The Boston-based rare neuroendocrine diseases-focused biopharmaceutical firm can now market Imcivree to treat obesity and control of hunger in adults and children aged two years or more with Bardet-Biedl syndrome or pro-opiomelanocortin (POMC), proprotein convertase subtilisin/kexin type 1 (PCSK1), or leptin receptor (LEPR) deficiencies.
Imcivree is a melanocortin-4 receptor (MC4R) agonist for hyperphagia and severe obesity.
It has approval from the US Food and Drug Administration (FDA) for chronic weight management in certain adults and children aged six years and older with monogenic or syndromic obesity.
The EC and the UK’s Medicines and Healthcare products Regulatory Agency (MHRA) have also authorised setmelanotide for treating obesity and controlling hunger in adults and children aged six and over.

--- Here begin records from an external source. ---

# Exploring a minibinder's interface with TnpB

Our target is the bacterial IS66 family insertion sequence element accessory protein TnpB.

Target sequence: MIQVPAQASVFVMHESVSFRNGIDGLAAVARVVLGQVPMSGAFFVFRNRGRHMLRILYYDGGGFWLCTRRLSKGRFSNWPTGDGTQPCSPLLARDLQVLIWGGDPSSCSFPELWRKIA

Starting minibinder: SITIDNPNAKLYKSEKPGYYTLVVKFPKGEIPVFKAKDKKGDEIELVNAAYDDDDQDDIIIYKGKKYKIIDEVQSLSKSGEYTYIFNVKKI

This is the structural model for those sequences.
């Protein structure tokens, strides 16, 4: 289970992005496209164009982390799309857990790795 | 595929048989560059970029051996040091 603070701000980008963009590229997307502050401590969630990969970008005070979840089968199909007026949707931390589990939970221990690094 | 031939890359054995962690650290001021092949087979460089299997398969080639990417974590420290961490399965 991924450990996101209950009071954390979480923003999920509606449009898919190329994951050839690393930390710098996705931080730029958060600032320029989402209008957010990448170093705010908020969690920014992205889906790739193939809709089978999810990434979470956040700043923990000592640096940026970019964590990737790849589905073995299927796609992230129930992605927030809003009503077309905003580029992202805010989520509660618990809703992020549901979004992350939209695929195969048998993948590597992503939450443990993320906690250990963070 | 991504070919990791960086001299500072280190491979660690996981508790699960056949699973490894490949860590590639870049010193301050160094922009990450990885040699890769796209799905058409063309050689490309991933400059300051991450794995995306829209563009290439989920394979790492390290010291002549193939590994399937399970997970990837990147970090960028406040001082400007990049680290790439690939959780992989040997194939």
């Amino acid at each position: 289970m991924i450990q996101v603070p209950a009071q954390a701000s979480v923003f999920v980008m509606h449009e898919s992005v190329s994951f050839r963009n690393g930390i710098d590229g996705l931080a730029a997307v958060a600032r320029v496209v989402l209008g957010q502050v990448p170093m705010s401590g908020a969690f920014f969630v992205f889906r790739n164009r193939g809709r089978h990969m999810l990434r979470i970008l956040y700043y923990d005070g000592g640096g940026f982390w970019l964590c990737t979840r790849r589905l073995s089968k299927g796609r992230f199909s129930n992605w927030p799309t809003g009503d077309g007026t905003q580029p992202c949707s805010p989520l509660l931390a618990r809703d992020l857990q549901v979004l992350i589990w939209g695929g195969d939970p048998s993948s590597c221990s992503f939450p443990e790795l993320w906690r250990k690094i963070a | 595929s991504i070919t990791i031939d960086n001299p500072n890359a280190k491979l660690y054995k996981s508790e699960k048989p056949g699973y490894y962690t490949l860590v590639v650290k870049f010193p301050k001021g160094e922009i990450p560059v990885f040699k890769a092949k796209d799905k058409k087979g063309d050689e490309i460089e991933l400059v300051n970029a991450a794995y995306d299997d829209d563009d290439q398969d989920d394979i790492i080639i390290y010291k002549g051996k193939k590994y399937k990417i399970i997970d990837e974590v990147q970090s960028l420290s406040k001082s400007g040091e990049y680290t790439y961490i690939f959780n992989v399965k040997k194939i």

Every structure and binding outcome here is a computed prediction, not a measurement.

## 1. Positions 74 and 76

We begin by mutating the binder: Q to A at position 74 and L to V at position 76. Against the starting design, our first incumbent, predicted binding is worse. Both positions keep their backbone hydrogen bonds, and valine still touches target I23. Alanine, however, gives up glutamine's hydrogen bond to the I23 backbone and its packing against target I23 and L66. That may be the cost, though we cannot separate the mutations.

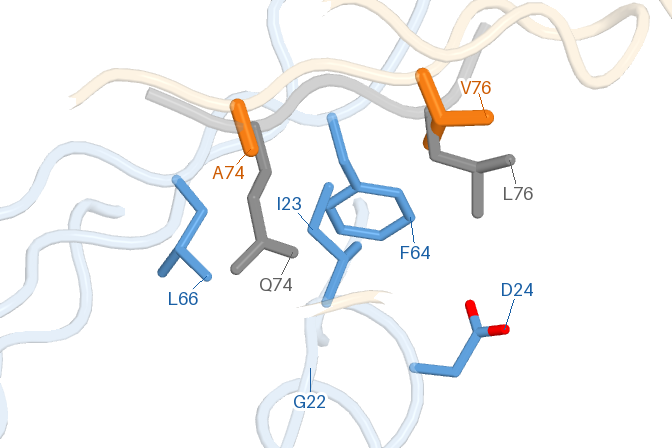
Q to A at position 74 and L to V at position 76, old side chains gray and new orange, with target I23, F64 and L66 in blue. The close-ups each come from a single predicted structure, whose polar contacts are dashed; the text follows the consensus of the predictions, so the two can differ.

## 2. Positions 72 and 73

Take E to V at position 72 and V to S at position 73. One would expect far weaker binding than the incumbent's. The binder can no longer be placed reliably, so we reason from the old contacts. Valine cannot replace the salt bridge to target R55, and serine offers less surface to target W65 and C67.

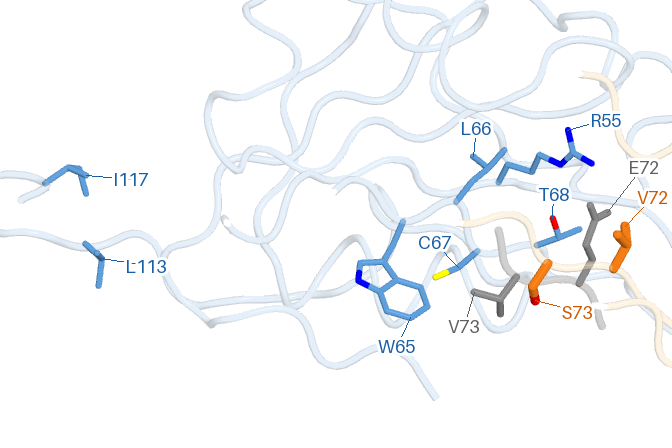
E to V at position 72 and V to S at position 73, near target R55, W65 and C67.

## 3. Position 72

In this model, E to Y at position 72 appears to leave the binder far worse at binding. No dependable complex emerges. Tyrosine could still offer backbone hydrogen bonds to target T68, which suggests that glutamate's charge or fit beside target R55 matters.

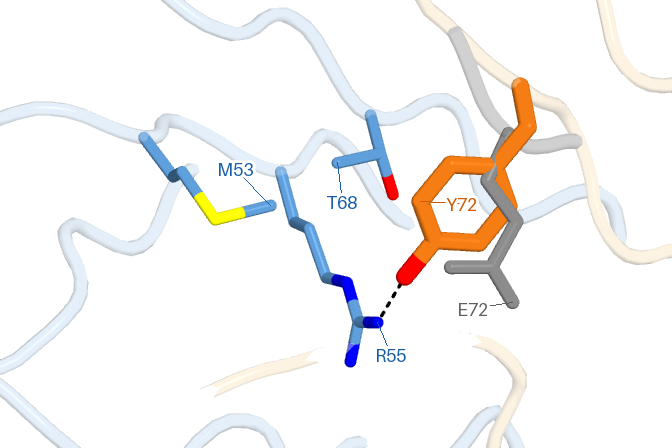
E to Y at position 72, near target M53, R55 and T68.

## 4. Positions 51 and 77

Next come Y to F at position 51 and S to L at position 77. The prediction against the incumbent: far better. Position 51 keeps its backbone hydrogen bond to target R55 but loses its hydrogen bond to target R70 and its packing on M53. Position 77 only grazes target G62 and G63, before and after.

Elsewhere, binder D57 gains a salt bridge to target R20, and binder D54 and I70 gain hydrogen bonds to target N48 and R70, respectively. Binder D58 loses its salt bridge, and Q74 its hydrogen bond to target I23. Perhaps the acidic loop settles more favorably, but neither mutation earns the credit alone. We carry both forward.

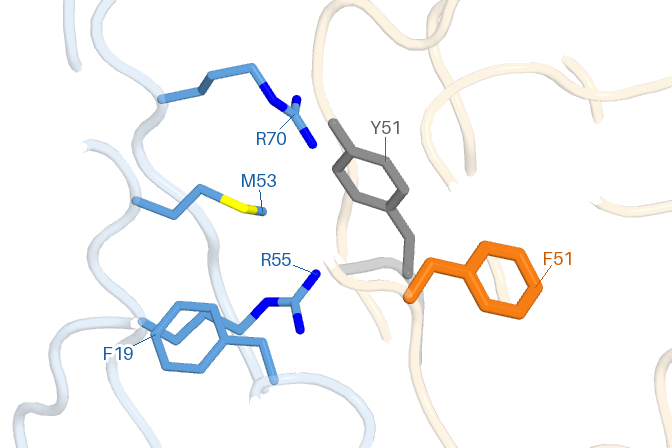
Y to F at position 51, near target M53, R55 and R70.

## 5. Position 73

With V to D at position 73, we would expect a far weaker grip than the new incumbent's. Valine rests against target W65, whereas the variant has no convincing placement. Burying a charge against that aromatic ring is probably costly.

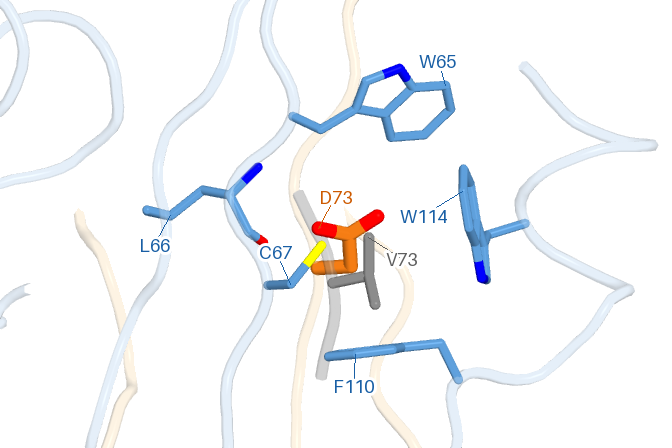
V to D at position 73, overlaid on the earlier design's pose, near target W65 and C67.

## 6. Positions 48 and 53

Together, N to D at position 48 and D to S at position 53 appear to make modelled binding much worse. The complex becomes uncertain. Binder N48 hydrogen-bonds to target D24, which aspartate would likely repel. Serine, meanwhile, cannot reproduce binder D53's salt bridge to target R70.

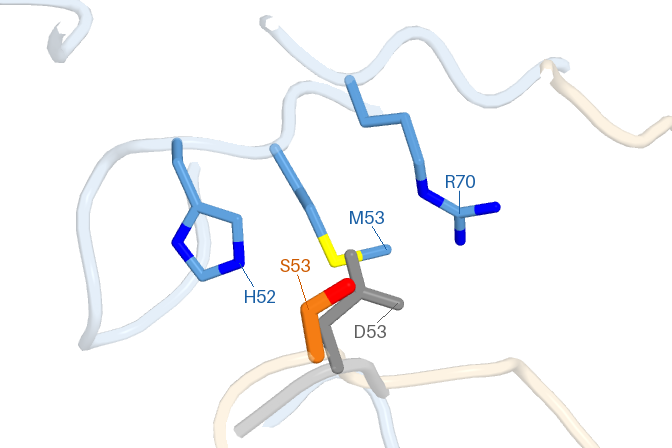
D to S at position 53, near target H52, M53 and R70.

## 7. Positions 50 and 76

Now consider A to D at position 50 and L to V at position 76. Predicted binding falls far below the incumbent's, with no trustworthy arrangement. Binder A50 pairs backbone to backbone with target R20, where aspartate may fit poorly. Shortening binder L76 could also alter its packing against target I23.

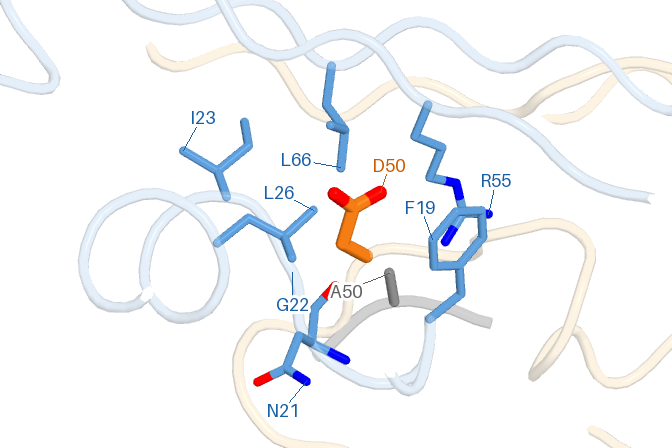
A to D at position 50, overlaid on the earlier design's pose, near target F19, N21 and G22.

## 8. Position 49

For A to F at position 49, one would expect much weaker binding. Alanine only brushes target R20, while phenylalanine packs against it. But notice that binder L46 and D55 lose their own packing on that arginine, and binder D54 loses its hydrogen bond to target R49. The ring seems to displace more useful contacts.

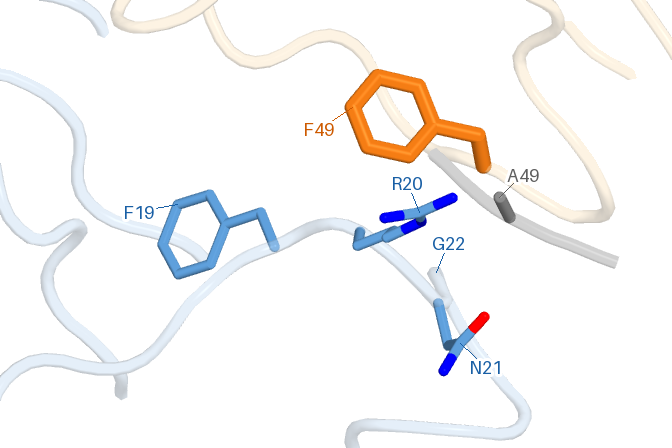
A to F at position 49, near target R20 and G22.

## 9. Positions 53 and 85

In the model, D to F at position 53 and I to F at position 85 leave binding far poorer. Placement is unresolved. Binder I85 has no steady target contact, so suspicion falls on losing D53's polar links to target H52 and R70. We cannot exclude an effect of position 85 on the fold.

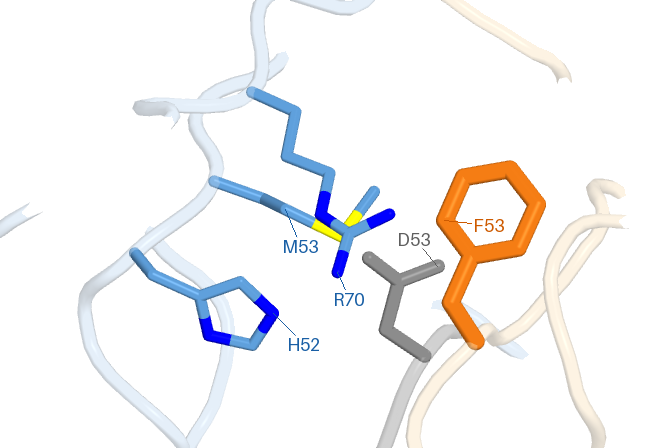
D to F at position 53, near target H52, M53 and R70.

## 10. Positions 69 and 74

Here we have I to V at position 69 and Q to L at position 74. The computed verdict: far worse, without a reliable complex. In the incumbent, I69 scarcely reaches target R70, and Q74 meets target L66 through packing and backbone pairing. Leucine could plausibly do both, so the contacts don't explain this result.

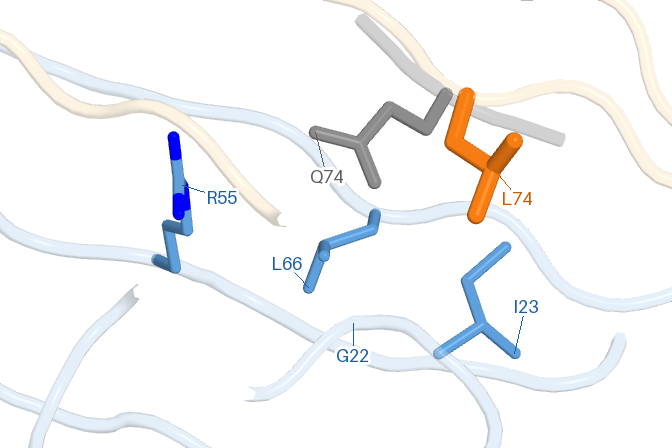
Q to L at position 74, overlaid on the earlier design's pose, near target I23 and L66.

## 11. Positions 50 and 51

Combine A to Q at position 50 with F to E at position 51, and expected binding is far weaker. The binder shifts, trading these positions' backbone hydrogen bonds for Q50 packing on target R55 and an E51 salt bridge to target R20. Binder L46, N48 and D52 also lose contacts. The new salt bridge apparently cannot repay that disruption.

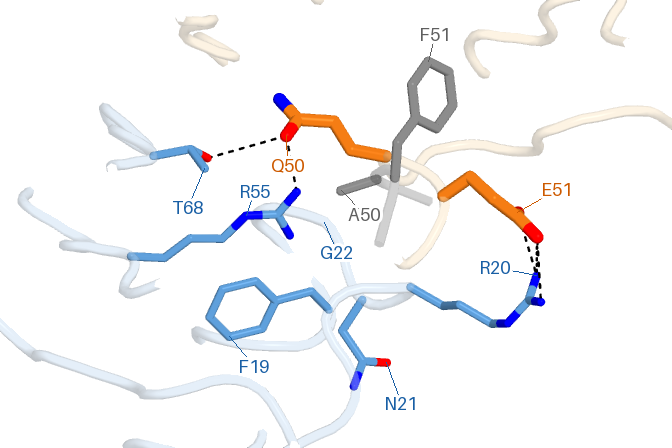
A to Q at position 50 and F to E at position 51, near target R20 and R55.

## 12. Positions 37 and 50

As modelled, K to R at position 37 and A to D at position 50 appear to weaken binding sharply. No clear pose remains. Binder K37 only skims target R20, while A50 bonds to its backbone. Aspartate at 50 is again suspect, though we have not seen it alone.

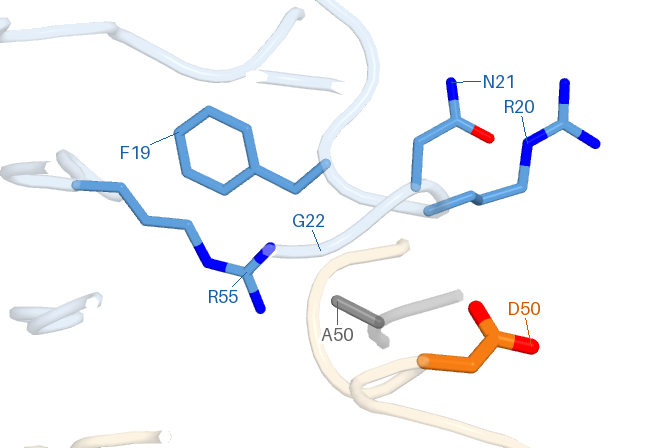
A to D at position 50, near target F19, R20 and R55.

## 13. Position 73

The latest expanded approval by the EC follows the positive opinion from the European Medicines Agency’s (EMA) Committee for Medicinal Products for Human Use (CHMP) in June.
Rhythm Pharmaceuticals international head and executive vice president Yann Mazabraud said: “Today marks what we believe to be an important milestone for European patients with BBS and POMC/LEPR deficiencies ages two to six, who now have the opportunity to address the severe and insatiable hunger and early onset obesity associated with their conditions at an early age.

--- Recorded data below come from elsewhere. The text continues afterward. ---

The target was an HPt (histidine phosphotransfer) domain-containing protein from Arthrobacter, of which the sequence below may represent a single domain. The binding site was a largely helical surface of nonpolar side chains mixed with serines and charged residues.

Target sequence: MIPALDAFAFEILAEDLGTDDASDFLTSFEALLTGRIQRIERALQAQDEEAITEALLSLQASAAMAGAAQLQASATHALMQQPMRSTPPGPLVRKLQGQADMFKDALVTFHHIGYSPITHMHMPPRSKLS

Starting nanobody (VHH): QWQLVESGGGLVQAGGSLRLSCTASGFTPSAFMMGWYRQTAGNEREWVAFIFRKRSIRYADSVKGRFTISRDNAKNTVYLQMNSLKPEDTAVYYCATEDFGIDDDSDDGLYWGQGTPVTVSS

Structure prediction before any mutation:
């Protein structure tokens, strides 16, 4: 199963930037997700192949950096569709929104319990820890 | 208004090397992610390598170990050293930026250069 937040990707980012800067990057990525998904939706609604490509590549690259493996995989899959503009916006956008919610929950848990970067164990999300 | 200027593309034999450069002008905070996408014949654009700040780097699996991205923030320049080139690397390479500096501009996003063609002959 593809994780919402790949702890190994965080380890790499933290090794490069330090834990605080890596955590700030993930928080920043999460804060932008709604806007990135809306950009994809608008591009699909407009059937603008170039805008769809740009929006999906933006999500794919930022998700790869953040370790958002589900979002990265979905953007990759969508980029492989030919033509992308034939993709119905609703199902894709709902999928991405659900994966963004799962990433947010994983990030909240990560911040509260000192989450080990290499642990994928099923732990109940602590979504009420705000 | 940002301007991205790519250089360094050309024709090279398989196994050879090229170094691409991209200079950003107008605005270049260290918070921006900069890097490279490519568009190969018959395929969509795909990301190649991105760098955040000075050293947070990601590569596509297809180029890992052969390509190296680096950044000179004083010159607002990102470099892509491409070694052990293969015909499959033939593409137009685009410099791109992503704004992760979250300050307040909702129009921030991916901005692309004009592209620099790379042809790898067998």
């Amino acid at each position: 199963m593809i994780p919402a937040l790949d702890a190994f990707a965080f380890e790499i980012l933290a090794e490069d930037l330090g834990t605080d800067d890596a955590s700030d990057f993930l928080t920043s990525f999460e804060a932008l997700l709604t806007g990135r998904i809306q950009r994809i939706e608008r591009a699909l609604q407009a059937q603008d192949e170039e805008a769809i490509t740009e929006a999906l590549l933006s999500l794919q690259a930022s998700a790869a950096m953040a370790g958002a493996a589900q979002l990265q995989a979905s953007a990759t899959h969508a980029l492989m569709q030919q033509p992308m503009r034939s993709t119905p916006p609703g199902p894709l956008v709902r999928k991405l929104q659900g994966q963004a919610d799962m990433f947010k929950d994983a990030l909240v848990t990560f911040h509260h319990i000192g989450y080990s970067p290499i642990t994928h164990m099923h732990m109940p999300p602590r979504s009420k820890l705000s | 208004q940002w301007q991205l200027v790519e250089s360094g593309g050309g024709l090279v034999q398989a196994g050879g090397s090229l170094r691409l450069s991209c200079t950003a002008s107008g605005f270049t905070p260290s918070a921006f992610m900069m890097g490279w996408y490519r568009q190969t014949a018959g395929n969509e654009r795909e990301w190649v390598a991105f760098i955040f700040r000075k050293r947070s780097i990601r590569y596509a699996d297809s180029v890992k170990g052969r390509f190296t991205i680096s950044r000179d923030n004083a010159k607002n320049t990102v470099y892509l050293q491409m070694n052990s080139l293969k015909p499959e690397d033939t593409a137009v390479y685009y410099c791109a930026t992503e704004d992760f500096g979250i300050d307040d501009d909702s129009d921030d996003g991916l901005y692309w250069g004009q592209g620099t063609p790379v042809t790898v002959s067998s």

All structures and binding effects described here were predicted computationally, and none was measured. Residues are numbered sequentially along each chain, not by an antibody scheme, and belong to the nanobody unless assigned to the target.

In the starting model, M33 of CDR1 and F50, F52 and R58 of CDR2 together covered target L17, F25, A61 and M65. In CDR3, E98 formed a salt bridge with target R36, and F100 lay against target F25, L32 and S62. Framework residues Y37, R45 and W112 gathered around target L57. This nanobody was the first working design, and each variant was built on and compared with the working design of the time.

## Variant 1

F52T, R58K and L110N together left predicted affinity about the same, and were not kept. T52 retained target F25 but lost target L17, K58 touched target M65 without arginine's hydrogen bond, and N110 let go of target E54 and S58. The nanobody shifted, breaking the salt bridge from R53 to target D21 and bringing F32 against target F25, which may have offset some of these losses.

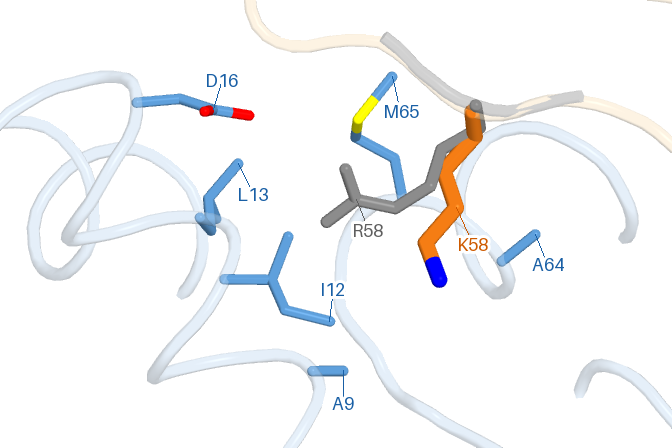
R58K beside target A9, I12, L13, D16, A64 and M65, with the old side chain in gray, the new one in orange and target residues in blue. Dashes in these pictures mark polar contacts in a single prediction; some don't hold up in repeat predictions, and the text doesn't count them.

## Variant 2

“Early-onset obesity that goes untreated can manifest in multiple comorbidities and negatively affect quality of life and life expectancy.
“For the first time, physicians and patients in Europe may have the opportunity to access what we believe is a meaningful treatment option for children as young as two years old.”
The biopharmaceutical firm is also progressing a broad clinical development programme for setmelanotide targeting other rare diseases.
In addition, Rhythm Pharmaceuticals is assessing investigational MC4R agonists LB54640 and RM-718, and a preclinical suite of small molecules for congenital hyperinsulinism.
Last month, the American company dosed the first patient in a Phase 2 clinical trial evaluating the oral MC4R agonist LB54640 in hypothalamic obesity.
In January, Rhythm Pharmaceuticals and LG Chem entered into a global licensing agreement for LB54640. The MC4R agonist showed dose-dependent weight reduction, a favourable safety profile, and no changes in blood pressure, heart rate, or hyperpigmentation in the Phase 1 trial.